Kleermaker Shekho behoort tot de ruim 11.000 vluchtelingen die de afgelopen decennia werden begeleid door een van de vrijwillige adviseurs van Emplooi, onder wie veel gepensioneerde managers en oud-ondernemers. In naaitatelier De Ster, in het centrum van Doetinchem, vertelt hij zijn verhaal. Intussen helpt zijn vrouw Fatima (34), die twee dagen per week in de zaak meedraait, binnenkomende klanten.

Shekho groeit op in een dorp in het noordoosten van Syrië, waar zijn vader katoen en graan verbouwt. Hij volgt een elektronicaopleiding, maar vindt geen werk in die richting. Wel werkt hij in totaal zo’n anderhalf jaar in verscheidene baantjes in de textielsector, onder meer in Kamisli en Damascus.

Ondernemerscursus

Nadat hij in 1997 in Nederland asiel heeft aangevraagd, komt Shekho een aantal jaren niet in aanmerking voor studie of een vaste baan. Dat verandert als hij in 2002 een verblijfsvergunning krijgt. Het gezin –vader, moeder en drie zonen– verhuist van Nieuweschans naar Lobith, waar Shekho werk moet zien te vinden.

Als hij het inburgeringstraject heeft doorlopen, besluit de Syrische vluchteling een naaiatelier te beginnen. Hij volgt gedurende drie maanden een ondernemerscursus bij het Instituut voor het Midden- en Kleinbedrijf (IMK) in Arnhem en schrijft een bedrijfsplan. De gemeente Lobith biedt hem een starterslening van 15.000 euro.

In een huurpand in Doetinchem opent Shekho in december 2005 naaiatelier De Ster. „Ik wilde iets doen met de naam Kamisli, de stad uit de regio waar ik vandaan kwam. Maar de gemeente en het IMK adviseerden me een Nederlandse naam te kiezen.”

Met onder meer twee naaimachines, een leermachine, twee lokmachines en een zoom­machine gaat Shekho aan de slag. Hij verspreidt huis aan huis een folder in Doetinchem en adverteert in een plaatselijke krant. „De klanten kwamen gelukkig vanzelf. We repararen van alles”, zegt de kleermaker, wijzend naar de drie rekken met pantalons, jassen, jurken en zelfs een carnavalskostuum.

Als hij begin dit jaar noodgedwongen moet verkassen omdat het huurpand een andere bestemming krijgt, maakt Shekho dankbaar gebruik van de hulp van een medewerker van Emplooi. „Rond de verhuizing hadden we veel contact. Maar nog steeds kan ik op mijn begeleider terugvallen als ik niet goed weet wat ik moet doen of een bepaalde regeling niet begrijp.”

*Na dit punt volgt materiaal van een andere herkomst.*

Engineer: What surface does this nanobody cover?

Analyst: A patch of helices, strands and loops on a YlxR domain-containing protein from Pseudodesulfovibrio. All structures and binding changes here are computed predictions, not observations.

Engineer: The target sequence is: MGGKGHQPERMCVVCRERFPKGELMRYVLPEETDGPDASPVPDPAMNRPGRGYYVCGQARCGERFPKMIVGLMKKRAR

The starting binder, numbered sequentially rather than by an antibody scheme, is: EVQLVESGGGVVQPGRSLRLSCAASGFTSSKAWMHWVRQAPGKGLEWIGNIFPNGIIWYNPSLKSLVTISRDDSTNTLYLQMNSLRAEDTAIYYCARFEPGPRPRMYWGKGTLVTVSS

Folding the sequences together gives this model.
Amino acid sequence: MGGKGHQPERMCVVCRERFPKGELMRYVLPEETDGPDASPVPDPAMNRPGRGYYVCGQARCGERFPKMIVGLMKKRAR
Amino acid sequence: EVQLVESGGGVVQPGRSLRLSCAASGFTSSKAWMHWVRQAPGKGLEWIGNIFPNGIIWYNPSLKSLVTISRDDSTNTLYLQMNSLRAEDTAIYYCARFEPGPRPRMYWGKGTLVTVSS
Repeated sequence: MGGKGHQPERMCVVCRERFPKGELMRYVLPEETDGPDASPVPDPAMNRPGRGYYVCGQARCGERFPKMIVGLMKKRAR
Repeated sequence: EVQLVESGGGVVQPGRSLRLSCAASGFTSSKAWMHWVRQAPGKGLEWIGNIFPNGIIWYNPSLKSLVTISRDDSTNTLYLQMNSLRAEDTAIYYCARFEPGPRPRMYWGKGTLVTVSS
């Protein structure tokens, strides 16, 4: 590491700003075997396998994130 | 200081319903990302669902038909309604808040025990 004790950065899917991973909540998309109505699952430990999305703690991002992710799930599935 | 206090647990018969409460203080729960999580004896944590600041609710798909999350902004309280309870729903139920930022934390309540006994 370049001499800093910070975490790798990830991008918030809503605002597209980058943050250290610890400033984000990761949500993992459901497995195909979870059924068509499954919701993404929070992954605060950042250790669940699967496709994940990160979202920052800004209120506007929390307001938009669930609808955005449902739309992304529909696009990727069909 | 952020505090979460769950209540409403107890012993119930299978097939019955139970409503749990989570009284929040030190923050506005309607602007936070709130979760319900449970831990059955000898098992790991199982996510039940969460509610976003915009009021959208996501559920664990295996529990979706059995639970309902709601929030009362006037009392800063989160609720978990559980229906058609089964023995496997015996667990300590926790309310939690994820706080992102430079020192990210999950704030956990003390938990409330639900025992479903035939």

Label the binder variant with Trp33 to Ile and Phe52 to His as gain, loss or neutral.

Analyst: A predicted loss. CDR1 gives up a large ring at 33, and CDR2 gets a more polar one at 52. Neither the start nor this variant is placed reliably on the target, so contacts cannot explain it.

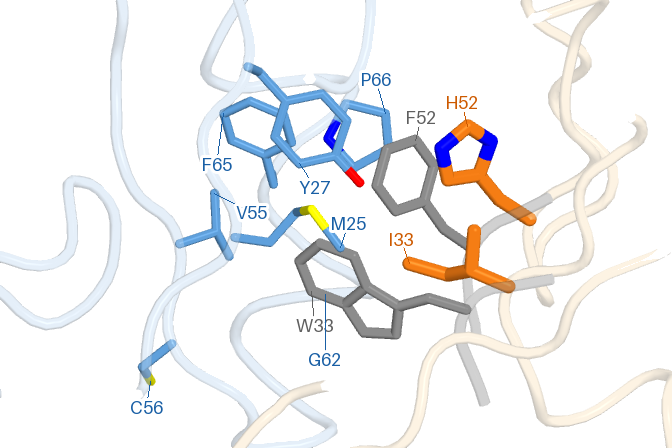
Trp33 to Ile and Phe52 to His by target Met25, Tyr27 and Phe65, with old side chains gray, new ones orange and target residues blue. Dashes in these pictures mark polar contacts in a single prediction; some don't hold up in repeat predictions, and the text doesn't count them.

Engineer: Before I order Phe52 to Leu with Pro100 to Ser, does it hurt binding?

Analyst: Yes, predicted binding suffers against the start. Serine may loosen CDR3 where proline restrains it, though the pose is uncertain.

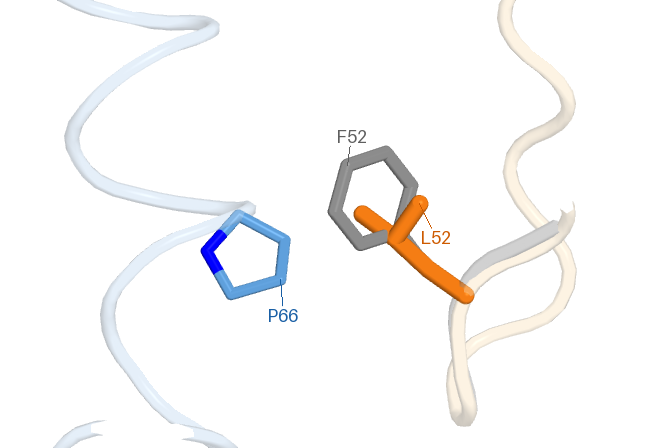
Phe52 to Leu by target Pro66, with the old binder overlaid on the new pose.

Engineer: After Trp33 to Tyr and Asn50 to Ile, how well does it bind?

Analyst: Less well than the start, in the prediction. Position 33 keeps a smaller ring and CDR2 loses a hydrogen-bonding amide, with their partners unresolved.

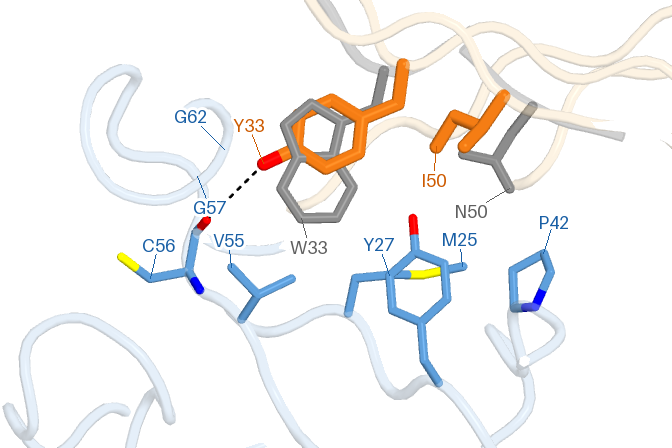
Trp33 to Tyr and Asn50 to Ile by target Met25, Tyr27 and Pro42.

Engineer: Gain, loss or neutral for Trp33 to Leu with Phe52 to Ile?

De Emplooimedewerker adviseerde Shekho zijn werk uit te breiden met de verkoop van nieuwe tassen en riemen, om zo een breder publiek te trekken. Die raad volgde de Syrische ondernemer nog niet op. De inkoop van een gevarieerd aanbod van deze producten noemt hij momenteel niet haalbaar. „Je moet dan meer keus bieden dan uit twee tassen of riemen.”

Klantenkring

Shekho hoopt dat de groei van zijn klantenkring de komende tijd verder doorzet. „Na de verhuizing ging het een paar maanden minder goed. Nu loopt het weer aardig, maar ik heb nog wat tijd over. Het gaat niet slecht, maar het kan beter. Ik hoop dat ik in de toekomst ooit twee of drie man personeel in dienst kan nemen.”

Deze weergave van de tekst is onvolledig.